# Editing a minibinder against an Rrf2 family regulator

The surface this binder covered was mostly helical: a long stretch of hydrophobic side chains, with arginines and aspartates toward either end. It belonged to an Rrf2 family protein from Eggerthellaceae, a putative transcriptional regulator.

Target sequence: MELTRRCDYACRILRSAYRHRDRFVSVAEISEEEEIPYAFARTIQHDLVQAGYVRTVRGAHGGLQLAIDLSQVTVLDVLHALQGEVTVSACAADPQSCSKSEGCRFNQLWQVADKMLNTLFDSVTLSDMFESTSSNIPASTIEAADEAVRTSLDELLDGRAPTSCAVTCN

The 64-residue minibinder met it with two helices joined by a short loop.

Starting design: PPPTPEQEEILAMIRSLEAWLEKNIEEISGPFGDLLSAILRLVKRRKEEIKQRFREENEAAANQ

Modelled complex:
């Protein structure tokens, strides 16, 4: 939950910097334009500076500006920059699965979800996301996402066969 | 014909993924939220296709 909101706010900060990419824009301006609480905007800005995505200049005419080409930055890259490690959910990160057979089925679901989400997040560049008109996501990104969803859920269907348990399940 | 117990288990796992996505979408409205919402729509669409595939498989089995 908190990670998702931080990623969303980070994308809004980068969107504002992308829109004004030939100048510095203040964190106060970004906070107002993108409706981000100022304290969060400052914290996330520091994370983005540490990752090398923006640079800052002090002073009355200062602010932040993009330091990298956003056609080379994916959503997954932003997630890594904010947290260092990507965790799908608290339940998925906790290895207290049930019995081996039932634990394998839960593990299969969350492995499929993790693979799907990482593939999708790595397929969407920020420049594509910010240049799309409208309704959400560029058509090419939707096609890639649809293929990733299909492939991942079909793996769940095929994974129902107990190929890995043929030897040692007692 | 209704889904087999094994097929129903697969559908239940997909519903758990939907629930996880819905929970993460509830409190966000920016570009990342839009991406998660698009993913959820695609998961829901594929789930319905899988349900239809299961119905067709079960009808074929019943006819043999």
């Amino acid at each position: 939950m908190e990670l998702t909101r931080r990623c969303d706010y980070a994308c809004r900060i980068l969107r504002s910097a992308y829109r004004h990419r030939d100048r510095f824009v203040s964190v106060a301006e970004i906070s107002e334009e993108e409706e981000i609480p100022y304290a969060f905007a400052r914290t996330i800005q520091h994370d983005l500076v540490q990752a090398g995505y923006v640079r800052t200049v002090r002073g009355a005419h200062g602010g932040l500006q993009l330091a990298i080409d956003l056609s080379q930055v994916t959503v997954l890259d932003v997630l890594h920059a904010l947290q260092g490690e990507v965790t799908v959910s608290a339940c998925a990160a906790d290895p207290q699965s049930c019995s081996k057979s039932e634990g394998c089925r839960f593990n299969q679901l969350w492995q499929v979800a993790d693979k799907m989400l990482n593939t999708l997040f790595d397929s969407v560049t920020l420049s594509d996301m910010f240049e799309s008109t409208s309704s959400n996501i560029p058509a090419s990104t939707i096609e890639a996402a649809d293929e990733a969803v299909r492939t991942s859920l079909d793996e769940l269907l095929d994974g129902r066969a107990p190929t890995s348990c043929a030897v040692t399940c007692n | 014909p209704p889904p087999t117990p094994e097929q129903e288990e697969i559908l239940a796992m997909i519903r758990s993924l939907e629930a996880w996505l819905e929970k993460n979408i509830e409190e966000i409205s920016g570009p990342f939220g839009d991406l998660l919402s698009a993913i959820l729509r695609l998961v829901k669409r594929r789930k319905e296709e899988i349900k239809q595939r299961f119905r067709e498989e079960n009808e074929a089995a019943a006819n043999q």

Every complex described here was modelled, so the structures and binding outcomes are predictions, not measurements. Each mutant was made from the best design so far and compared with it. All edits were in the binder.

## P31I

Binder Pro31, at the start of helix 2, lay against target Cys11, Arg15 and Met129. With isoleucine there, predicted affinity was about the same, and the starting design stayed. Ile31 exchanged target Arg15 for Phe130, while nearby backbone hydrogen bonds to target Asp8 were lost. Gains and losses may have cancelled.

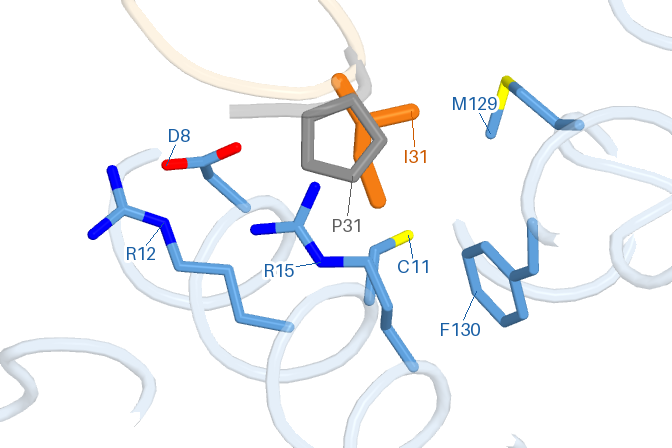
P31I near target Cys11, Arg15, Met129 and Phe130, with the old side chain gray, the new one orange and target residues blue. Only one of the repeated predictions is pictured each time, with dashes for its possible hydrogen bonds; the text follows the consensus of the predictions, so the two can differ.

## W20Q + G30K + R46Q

= = =

Brief: Report the lines above that have the word "design" in them.

Solved problem:
Starting design: PPPTPEQEEILAMIRSLEAWLEKNIEEISGPFGDLLSAILRLVKRRKEEIKQRFREENEAAANQ
Every complex described here was modelled, so the structures and binding outcomes are predictions, not measurements. Each mutant was made from the best design so far and compared with it. All edits were in the binder.
Binder Pro31, at the start of helix 2, lay against target Cys11, Arg15 and Met129. With isoleucine there, predicted affinity was about the same, and the starting design stayed. Ile31 exchanged target Arg15 for Phe130, while nearby backbone hydrogen bonds to target Asp8 were lost. Gains and losses may have cancelled.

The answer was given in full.